Por ejemplo, los periodistas están llamados a jugar un papel importante en esta mediación cognitiva para interesar a la gente, animar el debate público y descifrar la complejidad del mundo.
En un mundo cada vez marcado por la incertidumbre, la nueva utopía de la transparencia se transforma en un motor más del desencanto que supuestamente esperaba conjurar.
¿El fin de la democracia y de un mundo en común?
No deberíamos olvidar que la democracia es un régimen de opinión y no un conflicto de verdades a la búsqueda de ratificación científica. Como señala Innerarity, considero que la democracia es un gobierno por discusión porque es un gobierno por opiniones.
Su objetivo en tal sentido no sería alcanzar la verdad, sino decidir con la contribución de todos los ciudadanos sobre una base muy importante; ni las mayorías triunfantes, ni una élite privilegiada o un supuesto pueblo “incontaminado” tiene un acceso privilegiado a la objetividad que nos ahorraría el largo camino de la pública discusión.
Si compartimos esta mirada que nos aporta el autor anteriormente nombrado, la tarea de las instituciones políticas no es configurar procedimientos para dictaminar la verdad de las opiniones en conflicto. Esto sería más propio de la ciencia, donde sí está en juego la verdad; en la política, se trata de lo correcto (oportuno, justo, viable, económico, integrador).
La verdad existe en política dispersa en las instituciones, inscrita en sus prácticas, cautiva en nuestras indignaciones y juicios. Por todo lo expuesto, conviene alertar sobre los peligros de la transparencia; exigir información a los gobernantes es fundamental, pero infinita información es igual a cero información. Hay que procesarla para que sea útil, no para que se convierta en una nueva forma de ocultación.
La cultura de la transparencia debería tener límites si no se quiere caer en un totalitarismo consentido, sin espacio para intimidad, hasta por autoexposición.
Hannah Arendt explicó que el totalitarismo es una sociedad sin espacio propio, sin derecho a la intimidad, donde se vive como en los campos de concentración, presionados unos contra otros.
Jaques Derrida manifestaba su temor a un espacio público que no dé cabida al secreto.

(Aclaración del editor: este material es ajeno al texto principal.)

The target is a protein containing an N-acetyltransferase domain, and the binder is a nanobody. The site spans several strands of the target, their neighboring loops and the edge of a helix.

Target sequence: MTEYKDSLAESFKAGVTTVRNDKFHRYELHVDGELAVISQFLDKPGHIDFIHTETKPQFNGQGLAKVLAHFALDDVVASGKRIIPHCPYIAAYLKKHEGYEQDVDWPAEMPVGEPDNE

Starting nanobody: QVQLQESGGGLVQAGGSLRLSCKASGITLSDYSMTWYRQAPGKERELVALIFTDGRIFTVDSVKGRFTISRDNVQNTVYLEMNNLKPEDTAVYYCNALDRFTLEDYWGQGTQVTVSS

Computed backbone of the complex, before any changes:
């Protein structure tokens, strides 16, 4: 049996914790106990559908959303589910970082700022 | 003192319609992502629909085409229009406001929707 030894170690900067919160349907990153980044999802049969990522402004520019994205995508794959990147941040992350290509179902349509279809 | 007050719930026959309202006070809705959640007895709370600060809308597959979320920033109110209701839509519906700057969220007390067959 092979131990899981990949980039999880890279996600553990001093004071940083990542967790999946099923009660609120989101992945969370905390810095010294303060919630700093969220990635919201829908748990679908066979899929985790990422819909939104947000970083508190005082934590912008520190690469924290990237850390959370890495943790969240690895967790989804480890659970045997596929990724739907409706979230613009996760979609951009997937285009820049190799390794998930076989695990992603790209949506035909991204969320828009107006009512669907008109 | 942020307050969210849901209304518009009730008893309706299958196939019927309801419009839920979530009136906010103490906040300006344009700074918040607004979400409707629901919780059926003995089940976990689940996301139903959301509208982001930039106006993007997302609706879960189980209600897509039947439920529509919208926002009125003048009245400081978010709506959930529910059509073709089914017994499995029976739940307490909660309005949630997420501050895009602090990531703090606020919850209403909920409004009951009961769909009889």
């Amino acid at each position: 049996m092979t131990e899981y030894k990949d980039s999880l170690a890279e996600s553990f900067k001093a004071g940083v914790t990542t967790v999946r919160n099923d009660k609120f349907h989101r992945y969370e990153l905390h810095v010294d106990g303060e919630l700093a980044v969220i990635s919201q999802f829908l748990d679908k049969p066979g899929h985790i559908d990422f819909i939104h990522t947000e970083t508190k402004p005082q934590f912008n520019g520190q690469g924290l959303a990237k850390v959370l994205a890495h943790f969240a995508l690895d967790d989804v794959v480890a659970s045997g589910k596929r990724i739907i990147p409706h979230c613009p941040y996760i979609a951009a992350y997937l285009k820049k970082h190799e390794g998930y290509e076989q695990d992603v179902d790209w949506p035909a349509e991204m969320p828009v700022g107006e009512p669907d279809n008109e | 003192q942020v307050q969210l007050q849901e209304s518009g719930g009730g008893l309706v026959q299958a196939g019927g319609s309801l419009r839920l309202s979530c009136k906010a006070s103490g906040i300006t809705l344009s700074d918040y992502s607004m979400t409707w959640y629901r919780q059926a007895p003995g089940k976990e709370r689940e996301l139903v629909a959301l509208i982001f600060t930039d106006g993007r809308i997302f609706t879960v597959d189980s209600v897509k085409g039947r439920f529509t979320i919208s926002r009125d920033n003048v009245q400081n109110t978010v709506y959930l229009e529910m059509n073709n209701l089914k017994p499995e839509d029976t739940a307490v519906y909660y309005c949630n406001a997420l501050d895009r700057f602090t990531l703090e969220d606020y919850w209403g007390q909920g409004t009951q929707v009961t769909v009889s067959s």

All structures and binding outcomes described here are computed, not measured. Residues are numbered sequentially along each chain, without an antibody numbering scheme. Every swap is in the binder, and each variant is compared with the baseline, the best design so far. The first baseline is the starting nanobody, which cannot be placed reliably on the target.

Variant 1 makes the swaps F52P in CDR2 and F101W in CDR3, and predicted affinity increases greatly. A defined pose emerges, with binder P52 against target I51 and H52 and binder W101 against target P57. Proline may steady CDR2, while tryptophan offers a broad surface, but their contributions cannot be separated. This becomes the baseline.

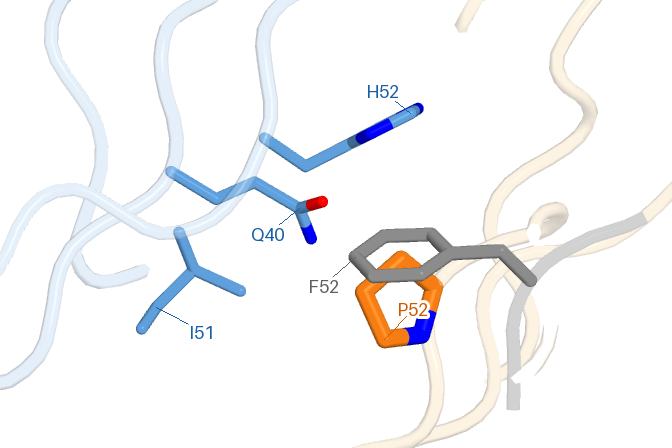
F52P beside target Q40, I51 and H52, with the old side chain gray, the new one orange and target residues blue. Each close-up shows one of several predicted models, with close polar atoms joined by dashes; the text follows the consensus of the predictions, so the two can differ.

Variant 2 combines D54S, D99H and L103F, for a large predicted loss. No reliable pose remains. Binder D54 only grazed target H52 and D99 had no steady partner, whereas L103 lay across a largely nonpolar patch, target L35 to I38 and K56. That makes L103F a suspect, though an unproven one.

Exigir que se dé a conocer todo y que no haya un fuero interno significa volver totalitaria la democracia. “Puedo transformar en ética política lo que dije: si no se mantiene el derecho al secreto se entra en un espacio totalitario”.
Por último, Pierre Rosanvallon nos dice que el ejercicio de la responsabilidad es sustituido por la perspectiva de la transparencia, provocando una especie de abandono de los objetivos propiamente políticos. De a poco se erige una verdadera ideología de la transparencia, en lugar del ideal democrático realizado a través de la práctica política de producir un mundo en común.
En un mundo cada vez marcado por la incertidumbre, la nueva utopía de la transparencia se transforma en un motor más del desencanto que supuestamente esperaba conjurar.
Quizás los documentos en cuestión ameriten ser publicados. Para ello sería deseable escuchar otras voces, como la de diversos cientistas sociales, periodistas, etcétera.
Pero si desde la política el único argumento que se va a esgrimir es el de la transparencia, haría un llamado a la mesura y a una reflexión más profunda, porque considero que cada vez con mayor rapidez, ya sea por ignorancia o ganados por el oportunismo, estamos transitando un camino que promueve una desafección creciente de lo poco que queda del mundo en común que fuimos construyendo a lo largo de nuestra historia.
La esperanza se sostendría en que quizá no nos estamos dando cuenta de las consecuencias de algunas de nuestras prácticas; la tristeza estaría en que ya no importe.
Marcos Otheguy es integrante de Rumbo de Izquierda, Frente Amplio.